Boyd-Bowman says that the best pictures have always been valued highly, pointing out that the painting that holds the current auction record for a Morisot – the bold, dynamic oil Après le déjeuner (1881), which in 2013 fetched £7m at Christie’s London (against a £1.5m–£2.5m estimate) – also broke records when it sold for $3.2m at Christie’s New York in 1997. ‘It has everything you want – scale, colour, dramatic brushwork, appealing subject matter,’ Boyd-Bowman says. He also notes that as the focus of collectors’ interest in the Impressionists has shifted to more experimental, less conventional late works by Monet and Pissarro, so earlier, more generic scenes have lost favour; that has given an advantage to Morisot, whose work developed significantly over time. He acknowledges that as understanding has grown of the women artists’ perspective on their female-centric subject matter, collectors recognise that ‘if you want a complete picture of Impressionism, you need these works.’ The quality bar, he observes, is higher for women artists than for their male peers – a name is not enough – and collectors lean towards highly characteristic works featuring women in interiors or gardens, or women and children.

The Sun Bath, with Three Figures (1898–99), Mary Cassatt. Sotheby’s New York, $4.4m

Michelle McMullan, a senior specialist at Christie’s London, confirms this view, noting that the second-highest price for a Morisot was achieved for her quintessentially colourful, half-length figure painting Girl Carrying a Basket (1888), which sold at Christie’s New York in 2021 for $5.3m (estimate $2m–$3m). An exception might be the striking Cassatt Young Lady in a Loge Gazing to Right (1878–79), which sold at Christie’s New York in October 2022 for the auction record $7.5m (estimate $3m–$5m).
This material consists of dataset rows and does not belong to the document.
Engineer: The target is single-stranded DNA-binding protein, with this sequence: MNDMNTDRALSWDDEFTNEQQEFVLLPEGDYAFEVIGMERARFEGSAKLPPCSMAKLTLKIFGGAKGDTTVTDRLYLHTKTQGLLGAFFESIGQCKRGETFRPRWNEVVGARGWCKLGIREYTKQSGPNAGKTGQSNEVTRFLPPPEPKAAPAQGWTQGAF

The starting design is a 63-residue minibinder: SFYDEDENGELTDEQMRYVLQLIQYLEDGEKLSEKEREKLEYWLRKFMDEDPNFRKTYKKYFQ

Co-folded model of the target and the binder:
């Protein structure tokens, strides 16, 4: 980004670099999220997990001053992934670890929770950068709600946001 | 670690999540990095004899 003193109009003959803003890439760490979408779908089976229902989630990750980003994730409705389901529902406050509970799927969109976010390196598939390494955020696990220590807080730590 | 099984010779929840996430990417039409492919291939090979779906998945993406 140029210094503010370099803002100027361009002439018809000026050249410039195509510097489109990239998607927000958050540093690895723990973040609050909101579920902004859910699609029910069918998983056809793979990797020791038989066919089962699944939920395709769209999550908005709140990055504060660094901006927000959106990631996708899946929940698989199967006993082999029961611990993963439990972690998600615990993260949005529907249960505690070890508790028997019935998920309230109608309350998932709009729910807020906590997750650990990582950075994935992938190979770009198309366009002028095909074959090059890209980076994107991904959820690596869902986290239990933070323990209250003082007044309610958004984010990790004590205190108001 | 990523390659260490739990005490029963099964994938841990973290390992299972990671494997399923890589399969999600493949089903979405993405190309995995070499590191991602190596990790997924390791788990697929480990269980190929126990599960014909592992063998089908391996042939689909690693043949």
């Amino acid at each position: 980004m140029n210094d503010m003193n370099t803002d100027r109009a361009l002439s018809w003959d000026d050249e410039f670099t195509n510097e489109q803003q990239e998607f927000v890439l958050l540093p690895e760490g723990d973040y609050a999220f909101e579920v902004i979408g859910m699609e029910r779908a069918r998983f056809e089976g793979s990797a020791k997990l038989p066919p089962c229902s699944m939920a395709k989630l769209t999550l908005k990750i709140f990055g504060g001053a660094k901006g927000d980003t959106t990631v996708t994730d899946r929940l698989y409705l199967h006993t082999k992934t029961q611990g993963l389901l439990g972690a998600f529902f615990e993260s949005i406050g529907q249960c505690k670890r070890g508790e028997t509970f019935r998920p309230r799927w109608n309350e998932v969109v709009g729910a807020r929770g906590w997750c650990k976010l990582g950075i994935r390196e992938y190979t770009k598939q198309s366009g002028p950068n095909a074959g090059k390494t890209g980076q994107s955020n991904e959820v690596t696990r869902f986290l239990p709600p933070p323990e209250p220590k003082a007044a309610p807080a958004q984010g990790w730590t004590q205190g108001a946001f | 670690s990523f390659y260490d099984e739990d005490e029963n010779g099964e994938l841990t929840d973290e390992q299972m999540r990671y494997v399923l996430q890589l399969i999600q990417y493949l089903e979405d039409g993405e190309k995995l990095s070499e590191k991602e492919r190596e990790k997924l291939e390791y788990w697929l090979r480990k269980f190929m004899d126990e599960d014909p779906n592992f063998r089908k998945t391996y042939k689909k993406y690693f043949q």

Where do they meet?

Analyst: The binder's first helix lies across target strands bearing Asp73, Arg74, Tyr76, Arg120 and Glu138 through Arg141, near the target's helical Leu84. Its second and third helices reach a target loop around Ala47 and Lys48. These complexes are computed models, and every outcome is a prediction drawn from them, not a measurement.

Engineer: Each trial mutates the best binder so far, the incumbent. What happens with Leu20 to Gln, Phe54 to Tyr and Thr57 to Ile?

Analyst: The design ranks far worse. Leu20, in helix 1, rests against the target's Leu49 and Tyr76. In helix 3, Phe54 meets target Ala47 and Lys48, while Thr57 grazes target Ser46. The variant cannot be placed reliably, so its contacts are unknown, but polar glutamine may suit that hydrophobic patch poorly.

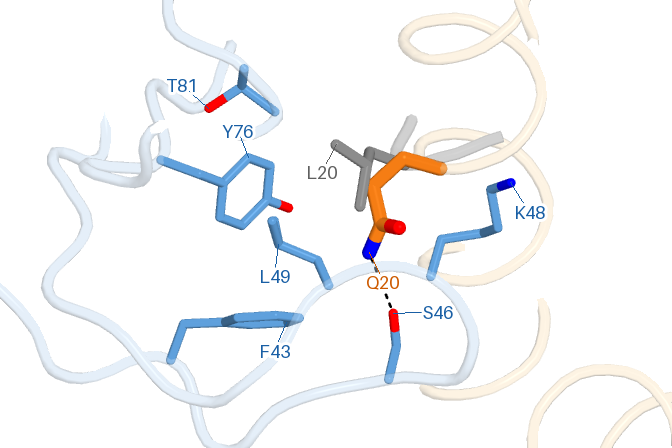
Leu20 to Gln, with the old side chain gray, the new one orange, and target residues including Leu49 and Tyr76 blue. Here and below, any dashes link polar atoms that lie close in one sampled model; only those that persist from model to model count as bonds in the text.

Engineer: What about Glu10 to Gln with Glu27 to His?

Her best-known pictures are of women with children – such as The Sun-Bath, with Three Figures (1898–99), which sold at Sotheby’s New York in October 2020 for $4.4m (estimate $2.5m–$3.5m) – but this is one of a pivotal series of nine works focused on the audience in a theatre. Using pastel, gouache, watercolour and charcoal with metallic paint on paper, Cassatt creates a highly decorative, definitively modern image exploring the interior experience of a young woman in a public space. From the Ann and Gordon Getty Collection, it was bought by the Pola Museum of Art in Hakone, emphasising the global nature of her market today and renewed Japanese interest in this area. ‘Ten years ago, a work on paper by Cassatt would not have made this much,’ McMullan says. A light, sensitive pastel by Gonzalès from 1879, La Mariée (Jeanne Gonzalès), sold in New York in May 2020 for $100,000, four times the low estimate.

Emma Ward of the London dealership Ward Moretti reports that on the private market ‘Generally collectors are looking for fully resolved paintings or pastels, rather than the sketchier studies. A pretty, charming and engaging subject is preferred.’ She notes that while there is still a big discrepancy in price between male and female Impressionists, there has been ‘a marked uptick in demand for Morisot and Gonzalès’. It is hard to measure Bracquemond’s market, since the art market database Artprice lists only 52 lots at auction since the late 1980s, but a rare sale of works by Marie and her husband from their heirs at Artcurial on 30 April fetched prices well in excess of estimates.

The Window (La Fenêtre) (c. 1865–70), Eva Gonzalès. Denver Art Museum. Courtesy Richard Green, London

In its anniversary exhibition ‘Celebrating 150 years of Impressionism’ (until 29 June), the London-based Stern Pissarro Gallery will offer a graceful watercolour by Morisot, Jeune fille au repos (1894). It has recently sold an atmospheric oil painting by Blanche Hoschedé Monet, Paysage de neige (1910), to the Normandy museum renamed this year in her honour. She was both the step-daughter and daughter-in-law of Claude Monet. The gallery’s co-owner David Stern says, ‘We do now recognise these artists as part of the story. There are private collectors and museums wanting to fill this particular gap.’